_INFORMATION SUPPLIED:_

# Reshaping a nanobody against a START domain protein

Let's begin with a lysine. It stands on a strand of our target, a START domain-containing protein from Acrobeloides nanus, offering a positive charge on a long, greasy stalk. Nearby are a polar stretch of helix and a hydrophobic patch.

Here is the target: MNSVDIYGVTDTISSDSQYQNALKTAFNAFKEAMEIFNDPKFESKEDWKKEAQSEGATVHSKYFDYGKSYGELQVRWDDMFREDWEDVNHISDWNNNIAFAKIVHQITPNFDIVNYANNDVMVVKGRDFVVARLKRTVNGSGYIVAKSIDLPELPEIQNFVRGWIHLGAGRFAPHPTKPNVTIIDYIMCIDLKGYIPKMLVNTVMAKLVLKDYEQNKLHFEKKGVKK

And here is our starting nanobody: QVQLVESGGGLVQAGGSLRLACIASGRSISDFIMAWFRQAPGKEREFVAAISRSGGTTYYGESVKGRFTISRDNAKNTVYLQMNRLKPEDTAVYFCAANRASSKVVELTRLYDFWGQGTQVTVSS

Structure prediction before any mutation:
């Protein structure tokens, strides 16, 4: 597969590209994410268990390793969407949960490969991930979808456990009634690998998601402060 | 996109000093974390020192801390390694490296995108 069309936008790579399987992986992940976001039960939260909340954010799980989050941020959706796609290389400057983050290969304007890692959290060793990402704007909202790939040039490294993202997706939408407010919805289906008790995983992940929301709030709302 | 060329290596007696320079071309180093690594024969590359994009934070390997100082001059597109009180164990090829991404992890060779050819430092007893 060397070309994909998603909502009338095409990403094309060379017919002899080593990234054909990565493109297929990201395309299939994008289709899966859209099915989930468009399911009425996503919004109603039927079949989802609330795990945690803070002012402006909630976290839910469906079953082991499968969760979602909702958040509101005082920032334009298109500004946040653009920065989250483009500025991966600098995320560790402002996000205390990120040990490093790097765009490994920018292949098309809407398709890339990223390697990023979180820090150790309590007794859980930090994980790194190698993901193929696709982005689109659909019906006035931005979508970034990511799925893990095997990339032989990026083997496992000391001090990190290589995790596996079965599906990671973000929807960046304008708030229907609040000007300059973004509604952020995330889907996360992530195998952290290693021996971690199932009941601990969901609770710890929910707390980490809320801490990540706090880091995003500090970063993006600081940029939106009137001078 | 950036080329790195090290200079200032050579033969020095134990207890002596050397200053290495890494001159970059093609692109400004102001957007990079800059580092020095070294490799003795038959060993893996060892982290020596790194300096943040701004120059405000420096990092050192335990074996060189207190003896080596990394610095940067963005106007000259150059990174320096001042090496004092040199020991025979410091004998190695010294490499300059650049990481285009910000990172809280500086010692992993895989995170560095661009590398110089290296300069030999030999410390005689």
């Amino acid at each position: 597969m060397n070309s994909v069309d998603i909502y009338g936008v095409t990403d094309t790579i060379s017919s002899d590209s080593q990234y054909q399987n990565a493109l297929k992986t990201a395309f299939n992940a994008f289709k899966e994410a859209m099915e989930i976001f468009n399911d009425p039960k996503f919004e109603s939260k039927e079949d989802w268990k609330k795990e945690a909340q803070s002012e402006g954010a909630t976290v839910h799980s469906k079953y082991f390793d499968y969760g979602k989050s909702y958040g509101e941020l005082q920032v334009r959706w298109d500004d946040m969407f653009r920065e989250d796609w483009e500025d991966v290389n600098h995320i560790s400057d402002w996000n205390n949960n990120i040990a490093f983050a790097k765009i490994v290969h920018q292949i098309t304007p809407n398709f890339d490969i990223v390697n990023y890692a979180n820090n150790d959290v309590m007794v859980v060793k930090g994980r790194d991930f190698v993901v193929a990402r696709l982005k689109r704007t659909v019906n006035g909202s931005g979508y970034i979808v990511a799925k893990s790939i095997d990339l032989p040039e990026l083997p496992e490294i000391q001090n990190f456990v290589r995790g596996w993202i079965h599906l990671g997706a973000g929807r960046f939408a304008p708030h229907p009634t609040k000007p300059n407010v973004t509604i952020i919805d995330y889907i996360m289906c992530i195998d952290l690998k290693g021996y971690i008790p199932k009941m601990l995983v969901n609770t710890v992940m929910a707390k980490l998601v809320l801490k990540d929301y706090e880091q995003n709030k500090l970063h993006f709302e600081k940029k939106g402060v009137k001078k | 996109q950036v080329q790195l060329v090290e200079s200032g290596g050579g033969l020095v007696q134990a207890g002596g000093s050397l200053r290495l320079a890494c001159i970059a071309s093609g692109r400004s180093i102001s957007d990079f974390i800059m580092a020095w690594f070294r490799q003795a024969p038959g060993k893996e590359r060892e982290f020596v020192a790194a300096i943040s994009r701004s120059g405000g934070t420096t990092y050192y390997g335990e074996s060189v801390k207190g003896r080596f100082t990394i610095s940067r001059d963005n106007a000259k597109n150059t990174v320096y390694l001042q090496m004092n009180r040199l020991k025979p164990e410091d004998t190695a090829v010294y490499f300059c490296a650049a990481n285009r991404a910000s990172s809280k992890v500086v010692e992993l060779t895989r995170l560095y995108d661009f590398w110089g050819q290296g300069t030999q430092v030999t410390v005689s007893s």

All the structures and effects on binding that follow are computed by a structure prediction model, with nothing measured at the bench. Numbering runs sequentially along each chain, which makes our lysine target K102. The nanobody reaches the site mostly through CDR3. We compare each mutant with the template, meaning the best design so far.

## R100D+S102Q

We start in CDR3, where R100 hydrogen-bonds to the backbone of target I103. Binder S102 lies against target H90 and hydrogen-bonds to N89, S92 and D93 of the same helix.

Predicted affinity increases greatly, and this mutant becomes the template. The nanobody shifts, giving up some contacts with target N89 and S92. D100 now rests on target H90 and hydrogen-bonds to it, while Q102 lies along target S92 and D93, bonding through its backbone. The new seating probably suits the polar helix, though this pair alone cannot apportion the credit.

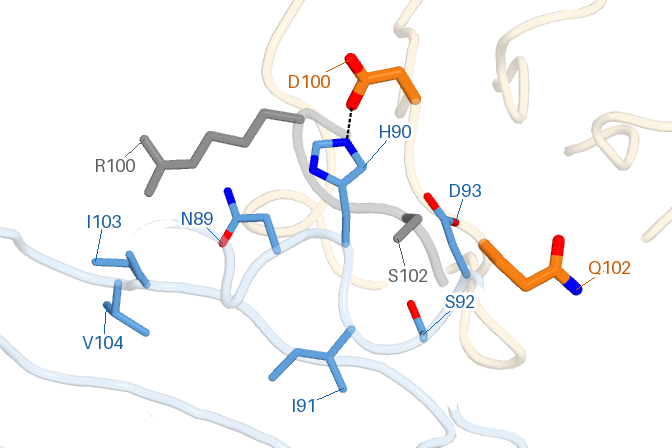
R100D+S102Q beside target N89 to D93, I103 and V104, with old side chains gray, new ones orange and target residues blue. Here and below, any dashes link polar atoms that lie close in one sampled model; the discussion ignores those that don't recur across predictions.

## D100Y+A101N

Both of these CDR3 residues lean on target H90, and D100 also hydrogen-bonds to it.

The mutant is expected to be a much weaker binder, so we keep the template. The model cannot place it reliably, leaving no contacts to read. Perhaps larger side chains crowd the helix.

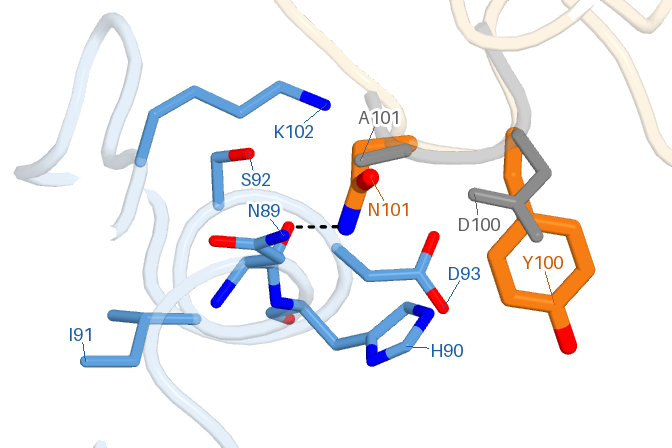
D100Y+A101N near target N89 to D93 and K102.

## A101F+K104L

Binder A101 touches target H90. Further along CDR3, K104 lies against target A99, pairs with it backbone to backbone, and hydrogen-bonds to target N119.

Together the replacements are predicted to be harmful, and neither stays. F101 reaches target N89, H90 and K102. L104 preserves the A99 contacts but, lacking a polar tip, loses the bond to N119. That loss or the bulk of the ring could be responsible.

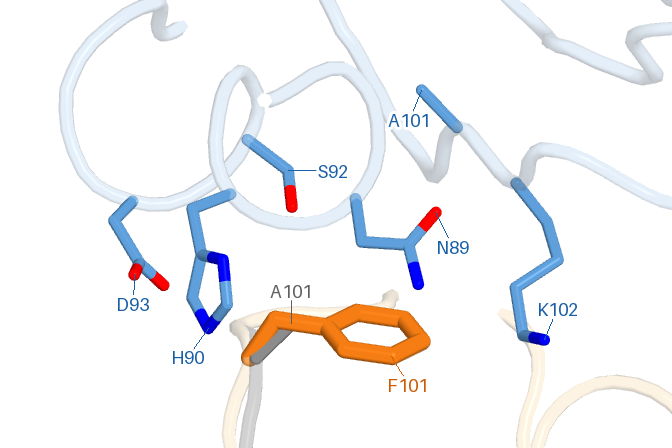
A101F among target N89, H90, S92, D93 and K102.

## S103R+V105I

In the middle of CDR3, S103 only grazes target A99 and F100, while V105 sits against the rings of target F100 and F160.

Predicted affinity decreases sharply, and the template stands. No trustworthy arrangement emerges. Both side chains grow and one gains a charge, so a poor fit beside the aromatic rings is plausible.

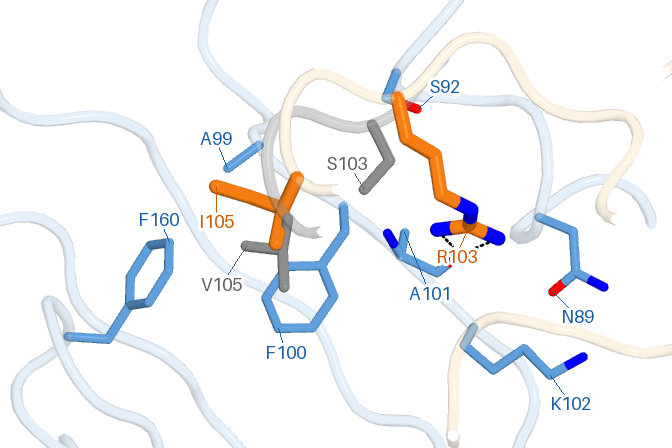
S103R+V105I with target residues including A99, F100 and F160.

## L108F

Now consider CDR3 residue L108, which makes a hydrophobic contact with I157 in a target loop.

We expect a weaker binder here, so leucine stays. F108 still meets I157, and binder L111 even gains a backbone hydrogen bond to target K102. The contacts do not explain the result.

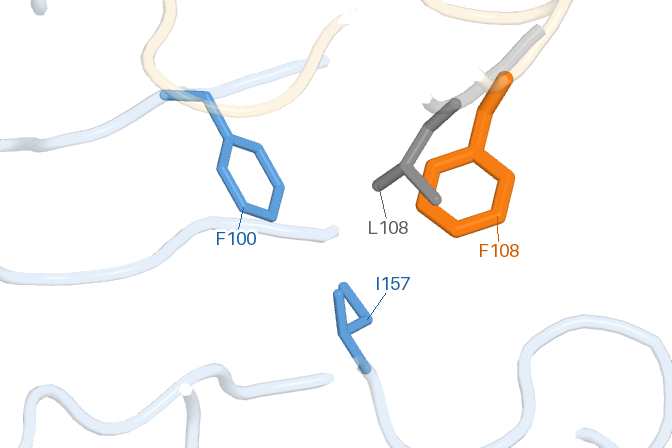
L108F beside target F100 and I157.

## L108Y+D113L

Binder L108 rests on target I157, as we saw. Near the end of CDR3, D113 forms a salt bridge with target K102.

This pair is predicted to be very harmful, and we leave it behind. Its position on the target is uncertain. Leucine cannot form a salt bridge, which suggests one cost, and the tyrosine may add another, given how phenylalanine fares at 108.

_WORK TO COMPLETE:_
With the line containing "Structure prediction before" as the last one, please set down exactly the lines of the records above from their very first line, and nothing more.

_RESULT OF THIS EXERCISE:_
# Reshaping a nanobody against a START domain protein

Let's begin with a lysine. It stands on a strand of our target, a START domain-containing protein from Acrobeloides nanus, offering a positive charge on a long, greasy stalk. Nearby are a polar stretch of helix and a hydrophobic patch.

Here is the target: MNSVDIYGVTDTISSDSQYQNALKTAFNAFKEAMEIFNDPKFESKEDWKKEAQSEGATVHSKYFDYGKSYGELQVRWDDMFREDWEDVNHISDWNNNIAFAKIVHQITPNFDIVNYANNDVMVVKGRDFVVARLKRTVNGSGYIVAKSIDLPELPEIQNFVRGWIHLGAGRFAPHPTKPNVTIIDYIMCIDLKGYIPKMLVNTVMAKLVLKDYEQNKLHFEKKGVKK

And here is our starting nanobody: QVQLVESGGGLVQAGGSLRLACIASGRSISDFIMAWFRQAPGKEREFVAAISRSGGTTYYGESVKGRFTISRDNAKNTVYLQMNRLKPEDTAVYFCAANRASSKVVELTRLYDFWGQGTQVTVSS

Structure prediction before any mutation:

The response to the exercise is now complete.